(YOUR ASSIGNMENT):
Of the lines below, count those containing the word "minibinder". Reply with the number alone.

= Beginning of Section =

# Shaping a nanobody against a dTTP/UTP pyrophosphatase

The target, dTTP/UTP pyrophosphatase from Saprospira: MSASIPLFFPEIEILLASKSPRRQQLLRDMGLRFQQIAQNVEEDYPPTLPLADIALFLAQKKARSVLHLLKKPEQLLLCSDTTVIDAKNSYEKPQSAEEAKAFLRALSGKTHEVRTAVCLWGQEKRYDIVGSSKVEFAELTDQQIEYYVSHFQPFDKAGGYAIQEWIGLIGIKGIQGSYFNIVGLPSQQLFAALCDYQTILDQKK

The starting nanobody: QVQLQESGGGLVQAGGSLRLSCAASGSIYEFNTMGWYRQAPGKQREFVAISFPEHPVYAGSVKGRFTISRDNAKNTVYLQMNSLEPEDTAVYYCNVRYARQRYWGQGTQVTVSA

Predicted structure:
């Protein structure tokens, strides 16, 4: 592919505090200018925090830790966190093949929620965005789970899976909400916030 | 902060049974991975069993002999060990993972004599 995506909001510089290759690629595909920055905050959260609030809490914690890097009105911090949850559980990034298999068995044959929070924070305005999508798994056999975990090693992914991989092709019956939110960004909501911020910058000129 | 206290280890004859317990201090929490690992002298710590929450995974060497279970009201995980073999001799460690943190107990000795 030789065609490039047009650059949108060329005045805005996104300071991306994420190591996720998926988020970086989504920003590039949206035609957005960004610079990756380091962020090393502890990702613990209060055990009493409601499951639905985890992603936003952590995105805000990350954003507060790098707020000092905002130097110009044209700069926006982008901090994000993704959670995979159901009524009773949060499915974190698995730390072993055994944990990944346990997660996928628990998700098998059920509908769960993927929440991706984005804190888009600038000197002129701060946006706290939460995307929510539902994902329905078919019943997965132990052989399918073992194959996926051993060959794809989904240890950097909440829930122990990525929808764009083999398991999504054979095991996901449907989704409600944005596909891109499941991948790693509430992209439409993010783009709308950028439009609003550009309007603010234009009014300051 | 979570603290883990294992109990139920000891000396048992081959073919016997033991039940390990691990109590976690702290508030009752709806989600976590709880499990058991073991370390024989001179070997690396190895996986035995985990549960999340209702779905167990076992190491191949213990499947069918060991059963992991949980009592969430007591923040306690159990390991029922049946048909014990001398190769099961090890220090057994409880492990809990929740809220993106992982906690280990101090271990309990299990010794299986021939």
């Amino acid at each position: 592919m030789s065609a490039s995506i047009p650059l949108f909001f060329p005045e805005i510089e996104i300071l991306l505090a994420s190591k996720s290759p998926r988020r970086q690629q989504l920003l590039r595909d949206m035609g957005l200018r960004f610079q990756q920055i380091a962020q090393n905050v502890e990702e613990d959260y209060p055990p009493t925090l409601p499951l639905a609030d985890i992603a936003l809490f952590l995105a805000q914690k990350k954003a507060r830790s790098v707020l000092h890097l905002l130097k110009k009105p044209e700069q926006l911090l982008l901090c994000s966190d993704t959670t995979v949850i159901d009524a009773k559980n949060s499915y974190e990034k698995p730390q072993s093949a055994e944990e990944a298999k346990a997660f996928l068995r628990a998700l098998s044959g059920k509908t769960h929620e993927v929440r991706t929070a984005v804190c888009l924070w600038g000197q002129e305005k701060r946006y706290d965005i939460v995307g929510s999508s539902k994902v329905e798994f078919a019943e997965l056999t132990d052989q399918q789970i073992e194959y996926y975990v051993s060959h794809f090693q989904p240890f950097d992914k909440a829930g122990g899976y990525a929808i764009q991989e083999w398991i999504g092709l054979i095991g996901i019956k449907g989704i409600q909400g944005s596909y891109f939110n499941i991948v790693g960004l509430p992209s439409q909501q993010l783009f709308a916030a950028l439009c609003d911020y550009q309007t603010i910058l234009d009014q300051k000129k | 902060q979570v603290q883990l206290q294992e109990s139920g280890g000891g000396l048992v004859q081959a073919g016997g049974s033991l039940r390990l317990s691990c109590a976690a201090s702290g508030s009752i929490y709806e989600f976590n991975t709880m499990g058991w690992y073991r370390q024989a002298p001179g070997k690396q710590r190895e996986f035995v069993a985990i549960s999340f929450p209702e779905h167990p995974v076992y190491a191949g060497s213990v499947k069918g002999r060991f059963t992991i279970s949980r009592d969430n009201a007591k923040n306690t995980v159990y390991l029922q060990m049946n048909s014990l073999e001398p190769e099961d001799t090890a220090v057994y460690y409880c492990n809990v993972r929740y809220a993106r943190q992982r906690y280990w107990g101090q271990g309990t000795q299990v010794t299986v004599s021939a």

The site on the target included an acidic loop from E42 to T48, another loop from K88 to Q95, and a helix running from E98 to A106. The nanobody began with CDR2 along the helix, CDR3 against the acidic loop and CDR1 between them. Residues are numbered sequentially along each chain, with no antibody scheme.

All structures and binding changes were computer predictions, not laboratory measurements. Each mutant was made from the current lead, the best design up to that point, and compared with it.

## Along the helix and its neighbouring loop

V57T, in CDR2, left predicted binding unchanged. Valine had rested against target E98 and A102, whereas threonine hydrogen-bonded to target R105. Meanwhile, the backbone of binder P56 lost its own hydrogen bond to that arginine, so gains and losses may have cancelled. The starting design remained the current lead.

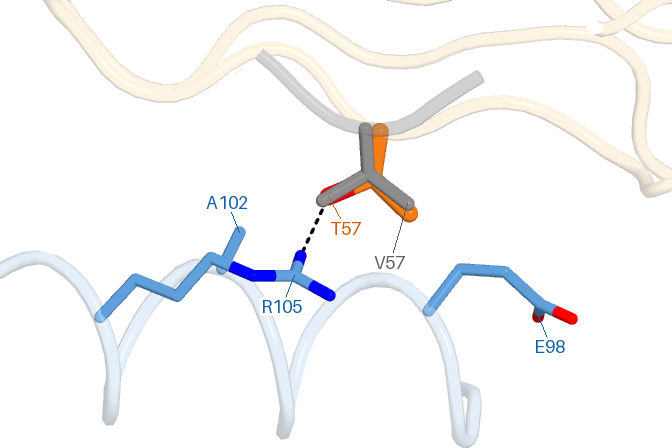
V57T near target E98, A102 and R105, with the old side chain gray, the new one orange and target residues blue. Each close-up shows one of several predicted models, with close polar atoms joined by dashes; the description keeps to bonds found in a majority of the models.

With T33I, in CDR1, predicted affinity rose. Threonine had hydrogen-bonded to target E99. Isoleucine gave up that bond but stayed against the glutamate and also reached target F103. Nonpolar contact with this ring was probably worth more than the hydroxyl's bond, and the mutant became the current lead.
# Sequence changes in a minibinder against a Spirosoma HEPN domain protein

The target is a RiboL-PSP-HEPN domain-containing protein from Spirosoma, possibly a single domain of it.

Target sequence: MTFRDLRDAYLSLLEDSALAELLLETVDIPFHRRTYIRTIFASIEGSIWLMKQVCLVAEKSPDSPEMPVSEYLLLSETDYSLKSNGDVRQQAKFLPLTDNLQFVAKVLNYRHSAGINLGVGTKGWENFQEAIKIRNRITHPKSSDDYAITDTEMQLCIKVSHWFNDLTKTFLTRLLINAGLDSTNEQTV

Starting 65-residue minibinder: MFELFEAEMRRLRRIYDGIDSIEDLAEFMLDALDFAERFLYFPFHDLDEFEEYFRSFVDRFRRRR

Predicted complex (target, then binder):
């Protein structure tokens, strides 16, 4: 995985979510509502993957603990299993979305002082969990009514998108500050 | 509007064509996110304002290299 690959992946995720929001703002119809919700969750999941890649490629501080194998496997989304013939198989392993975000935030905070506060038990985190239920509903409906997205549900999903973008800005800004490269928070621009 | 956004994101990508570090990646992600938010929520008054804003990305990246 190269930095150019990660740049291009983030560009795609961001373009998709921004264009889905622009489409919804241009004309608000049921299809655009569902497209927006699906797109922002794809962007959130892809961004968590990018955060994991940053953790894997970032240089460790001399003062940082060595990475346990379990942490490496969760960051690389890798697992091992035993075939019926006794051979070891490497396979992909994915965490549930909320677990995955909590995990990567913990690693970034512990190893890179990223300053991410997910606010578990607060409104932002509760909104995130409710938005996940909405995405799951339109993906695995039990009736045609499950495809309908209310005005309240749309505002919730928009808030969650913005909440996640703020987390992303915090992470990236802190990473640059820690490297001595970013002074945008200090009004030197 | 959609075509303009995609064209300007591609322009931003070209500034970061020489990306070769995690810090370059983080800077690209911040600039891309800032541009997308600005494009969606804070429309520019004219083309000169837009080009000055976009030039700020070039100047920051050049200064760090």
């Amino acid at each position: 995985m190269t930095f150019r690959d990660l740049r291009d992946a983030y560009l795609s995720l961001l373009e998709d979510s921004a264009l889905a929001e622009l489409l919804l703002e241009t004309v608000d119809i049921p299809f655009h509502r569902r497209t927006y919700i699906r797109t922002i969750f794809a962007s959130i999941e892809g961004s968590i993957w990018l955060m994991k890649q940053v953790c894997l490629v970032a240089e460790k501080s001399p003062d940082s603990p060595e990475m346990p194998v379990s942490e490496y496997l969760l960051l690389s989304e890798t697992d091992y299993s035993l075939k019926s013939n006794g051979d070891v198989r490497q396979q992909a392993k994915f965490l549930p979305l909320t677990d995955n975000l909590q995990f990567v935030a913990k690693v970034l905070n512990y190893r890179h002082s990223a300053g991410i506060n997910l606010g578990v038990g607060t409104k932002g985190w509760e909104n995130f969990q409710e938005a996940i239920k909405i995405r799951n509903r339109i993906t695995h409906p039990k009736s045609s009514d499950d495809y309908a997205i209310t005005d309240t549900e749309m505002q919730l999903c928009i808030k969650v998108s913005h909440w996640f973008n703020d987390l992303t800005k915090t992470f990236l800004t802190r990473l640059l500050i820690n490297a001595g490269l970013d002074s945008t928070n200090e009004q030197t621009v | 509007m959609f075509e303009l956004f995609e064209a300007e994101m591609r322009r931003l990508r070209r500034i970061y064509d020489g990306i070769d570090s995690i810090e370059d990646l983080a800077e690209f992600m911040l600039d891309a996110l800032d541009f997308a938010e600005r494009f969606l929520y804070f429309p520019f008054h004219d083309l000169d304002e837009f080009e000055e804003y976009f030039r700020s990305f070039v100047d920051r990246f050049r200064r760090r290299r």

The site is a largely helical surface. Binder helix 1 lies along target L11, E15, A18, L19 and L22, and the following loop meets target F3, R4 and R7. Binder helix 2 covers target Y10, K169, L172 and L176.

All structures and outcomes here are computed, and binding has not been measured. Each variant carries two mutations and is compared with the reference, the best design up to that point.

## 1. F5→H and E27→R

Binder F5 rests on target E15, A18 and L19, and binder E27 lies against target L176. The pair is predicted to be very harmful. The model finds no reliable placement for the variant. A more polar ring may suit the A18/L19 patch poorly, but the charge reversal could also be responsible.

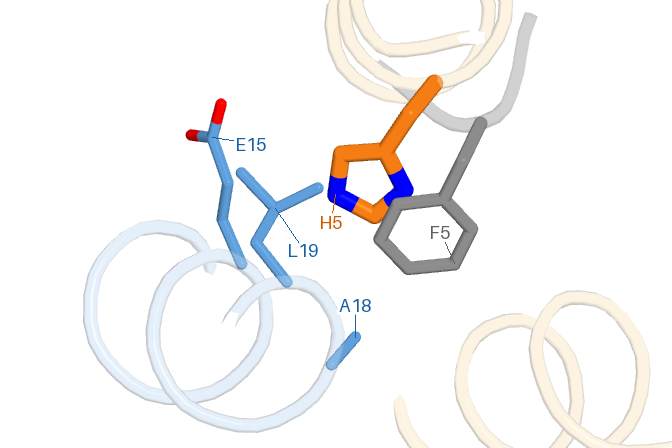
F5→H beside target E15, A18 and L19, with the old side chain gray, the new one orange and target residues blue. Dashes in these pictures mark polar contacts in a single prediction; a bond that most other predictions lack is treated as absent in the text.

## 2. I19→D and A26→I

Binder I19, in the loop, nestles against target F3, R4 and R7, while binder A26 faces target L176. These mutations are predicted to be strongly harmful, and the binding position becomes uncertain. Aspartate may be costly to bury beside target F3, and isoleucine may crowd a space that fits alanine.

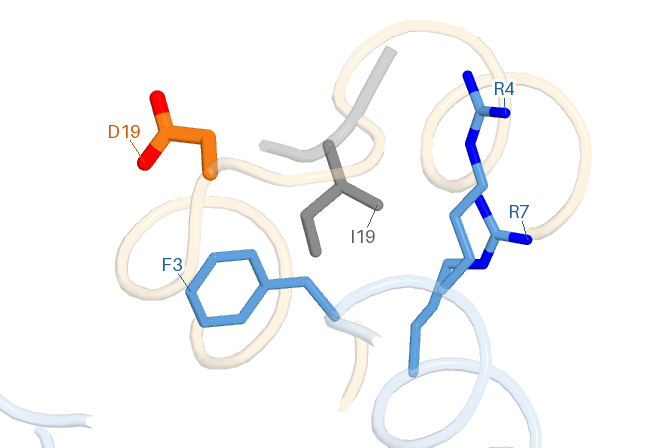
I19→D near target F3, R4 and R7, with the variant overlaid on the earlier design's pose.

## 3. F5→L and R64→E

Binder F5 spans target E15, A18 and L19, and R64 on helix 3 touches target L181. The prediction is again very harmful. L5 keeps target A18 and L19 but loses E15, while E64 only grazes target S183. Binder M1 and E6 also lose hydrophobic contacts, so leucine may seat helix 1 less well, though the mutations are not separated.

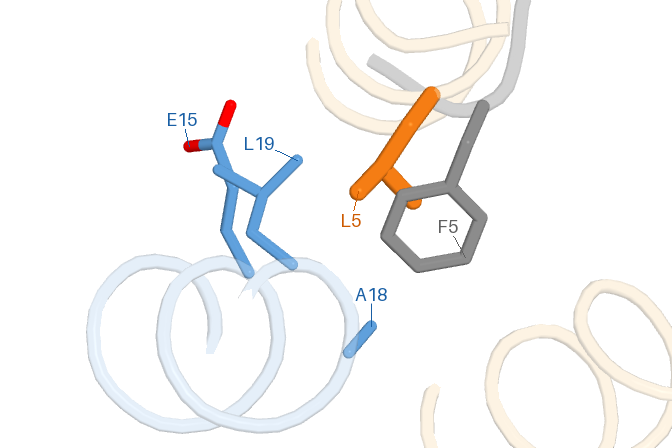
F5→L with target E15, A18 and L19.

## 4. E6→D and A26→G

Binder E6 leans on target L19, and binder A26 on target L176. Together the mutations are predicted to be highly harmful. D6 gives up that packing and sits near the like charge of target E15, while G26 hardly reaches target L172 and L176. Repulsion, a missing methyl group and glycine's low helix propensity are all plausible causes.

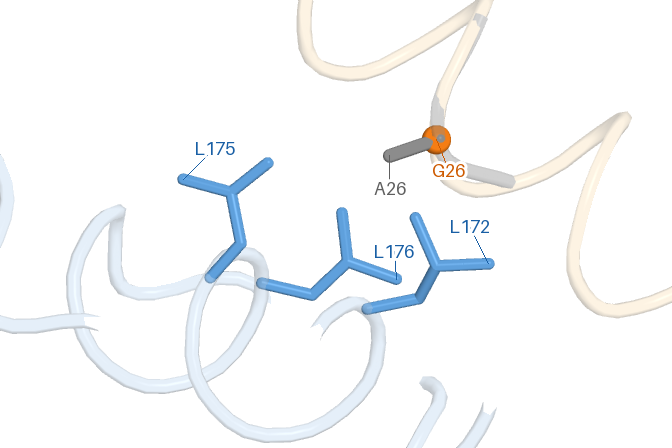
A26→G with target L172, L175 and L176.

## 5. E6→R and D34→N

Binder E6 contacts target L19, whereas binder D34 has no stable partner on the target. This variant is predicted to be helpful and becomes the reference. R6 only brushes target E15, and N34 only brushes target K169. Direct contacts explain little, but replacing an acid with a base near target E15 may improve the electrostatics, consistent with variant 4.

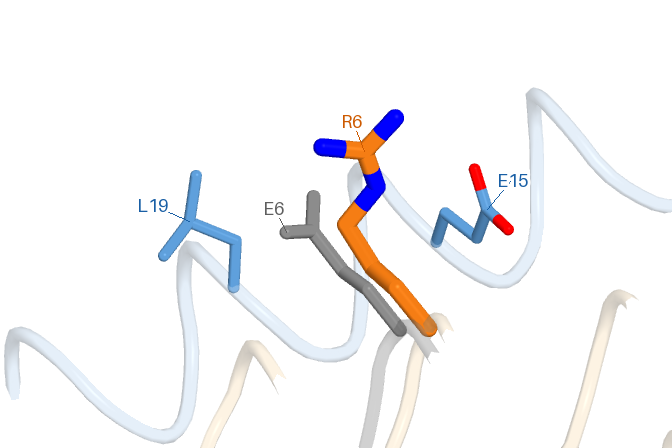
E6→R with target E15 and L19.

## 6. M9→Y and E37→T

= End of Section =

(ANSWER):
2